Look for the word "with" in the material below, then report each line where it occurs.

--- Exercise materials Enclosed Below ---

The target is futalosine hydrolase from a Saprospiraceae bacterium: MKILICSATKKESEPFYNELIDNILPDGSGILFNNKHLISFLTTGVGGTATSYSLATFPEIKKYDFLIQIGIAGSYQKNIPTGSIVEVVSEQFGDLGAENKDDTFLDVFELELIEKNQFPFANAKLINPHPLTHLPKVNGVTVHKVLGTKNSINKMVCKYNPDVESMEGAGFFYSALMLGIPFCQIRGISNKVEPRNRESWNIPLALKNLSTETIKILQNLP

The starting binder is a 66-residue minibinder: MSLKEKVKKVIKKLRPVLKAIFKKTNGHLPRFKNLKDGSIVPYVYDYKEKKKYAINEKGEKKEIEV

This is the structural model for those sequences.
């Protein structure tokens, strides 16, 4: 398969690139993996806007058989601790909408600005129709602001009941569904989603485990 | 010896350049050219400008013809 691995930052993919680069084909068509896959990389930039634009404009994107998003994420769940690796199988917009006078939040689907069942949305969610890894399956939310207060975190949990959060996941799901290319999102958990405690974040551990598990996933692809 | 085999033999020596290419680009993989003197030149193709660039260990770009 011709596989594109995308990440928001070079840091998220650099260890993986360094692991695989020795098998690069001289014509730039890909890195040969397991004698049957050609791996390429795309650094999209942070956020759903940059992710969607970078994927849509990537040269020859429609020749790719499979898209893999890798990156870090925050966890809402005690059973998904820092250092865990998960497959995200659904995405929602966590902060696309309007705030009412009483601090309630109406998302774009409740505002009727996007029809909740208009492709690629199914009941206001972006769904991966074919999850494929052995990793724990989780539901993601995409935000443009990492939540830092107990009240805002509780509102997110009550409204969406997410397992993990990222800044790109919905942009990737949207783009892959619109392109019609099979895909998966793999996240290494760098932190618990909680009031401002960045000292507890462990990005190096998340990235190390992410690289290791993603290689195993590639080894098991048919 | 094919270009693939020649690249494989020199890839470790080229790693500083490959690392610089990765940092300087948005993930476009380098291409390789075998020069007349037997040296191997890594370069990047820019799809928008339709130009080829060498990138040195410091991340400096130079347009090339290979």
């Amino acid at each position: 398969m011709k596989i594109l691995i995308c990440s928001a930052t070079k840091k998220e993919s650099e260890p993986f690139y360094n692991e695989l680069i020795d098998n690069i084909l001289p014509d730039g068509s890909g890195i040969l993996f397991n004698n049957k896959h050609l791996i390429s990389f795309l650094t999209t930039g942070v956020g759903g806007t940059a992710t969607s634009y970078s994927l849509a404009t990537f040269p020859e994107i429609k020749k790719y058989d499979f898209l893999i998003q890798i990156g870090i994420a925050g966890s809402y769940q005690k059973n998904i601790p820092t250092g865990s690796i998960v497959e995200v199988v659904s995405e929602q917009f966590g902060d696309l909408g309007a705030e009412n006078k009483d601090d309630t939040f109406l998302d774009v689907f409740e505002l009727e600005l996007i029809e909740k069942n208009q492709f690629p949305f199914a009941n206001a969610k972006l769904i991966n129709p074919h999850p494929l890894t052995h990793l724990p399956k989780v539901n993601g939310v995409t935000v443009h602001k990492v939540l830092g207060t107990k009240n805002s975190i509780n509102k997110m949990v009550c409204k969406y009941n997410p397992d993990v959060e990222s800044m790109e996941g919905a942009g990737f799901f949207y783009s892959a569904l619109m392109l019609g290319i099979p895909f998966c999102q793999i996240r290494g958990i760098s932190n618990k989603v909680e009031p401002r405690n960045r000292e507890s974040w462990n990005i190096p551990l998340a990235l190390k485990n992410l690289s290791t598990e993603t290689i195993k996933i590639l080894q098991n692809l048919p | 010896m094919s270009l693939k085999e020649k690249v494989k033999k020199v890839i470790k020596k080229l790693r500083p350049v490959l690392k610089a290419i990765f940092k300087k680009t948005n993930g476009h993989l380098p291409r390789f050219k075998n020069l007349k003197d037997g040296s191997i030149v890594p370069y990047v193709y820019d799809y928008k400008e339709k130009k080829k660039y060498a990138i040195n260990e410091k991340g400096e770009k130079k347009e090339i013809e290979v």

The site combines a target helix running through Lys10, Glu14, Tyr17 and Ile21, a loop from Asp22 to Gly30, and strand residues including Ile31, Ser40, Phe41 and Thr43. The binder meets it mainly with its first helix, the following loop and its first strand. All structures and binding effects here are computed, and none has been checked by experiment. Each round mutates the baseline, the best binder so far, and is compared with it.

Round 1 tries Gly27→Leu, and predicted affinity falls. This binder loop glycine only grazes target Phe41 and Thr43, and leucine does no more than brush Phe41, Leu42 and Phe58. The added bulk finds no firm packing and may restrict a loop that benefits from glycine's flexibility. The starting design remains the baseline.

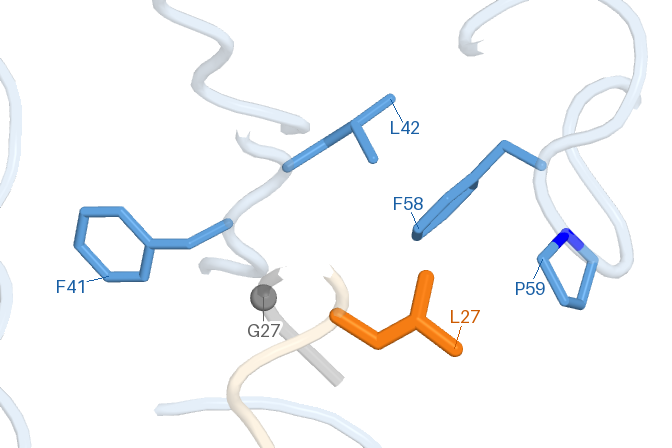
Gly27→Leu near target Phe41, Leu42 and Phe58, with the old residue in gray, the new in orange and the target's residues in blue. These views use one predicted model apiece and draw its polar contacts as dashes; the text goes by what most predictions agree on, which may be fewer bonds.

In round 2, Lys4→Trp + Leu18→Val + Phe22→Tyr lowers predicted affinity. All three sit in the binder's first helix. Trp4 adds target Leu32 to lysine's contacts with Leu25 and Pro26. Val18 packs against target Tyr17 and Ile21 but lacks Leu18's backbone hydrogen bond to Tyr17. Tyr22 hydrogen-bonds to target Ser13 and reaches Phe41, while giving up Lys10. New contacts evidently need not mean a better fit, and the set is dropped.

--- End of Enclosed Exercise materials ---

Finished task →
The site combines a target helix running through Lys10, Glu14, Tyr17 and Ile21, a loop from Asp22 to Gly30, and strand residues including Ile31, Ser40, Phe41 and Thr43. The binder meets it mainly with its first helix, the following loop and its first strand. All structures and binding effects here are computed, and none has been checked by experiment. Each round mutates the baseline, the best binder so far, and is compared with it.
Gly27→Leu near target Phe41, Leu42 and Phe58, with the old residue in gray, the new in orange and the target's residues in blue. These views use one predicted model apiece and draw its polar contacts as dashes; the text goes by what most predictions agree on, which may be fewer bonds.
In round 2, Lys4→Trp + Leu18→Val + Phe22→Tyr lowers predicted affinity. All three sit in the binder's first helix. Trp4 adds target Leu32 to lysine's contacts with Leu25 and Pro26. Val18 packs against target Tyr17 and Ile21 but lacks Leu18's backbone hydrogen bond to Tyr17. Tyr22 hydrogen-bonds to target Ser13 and reaches Phe41, while giving up Lys10. New contacts evidently need not mean a better fit, and the set is dropped.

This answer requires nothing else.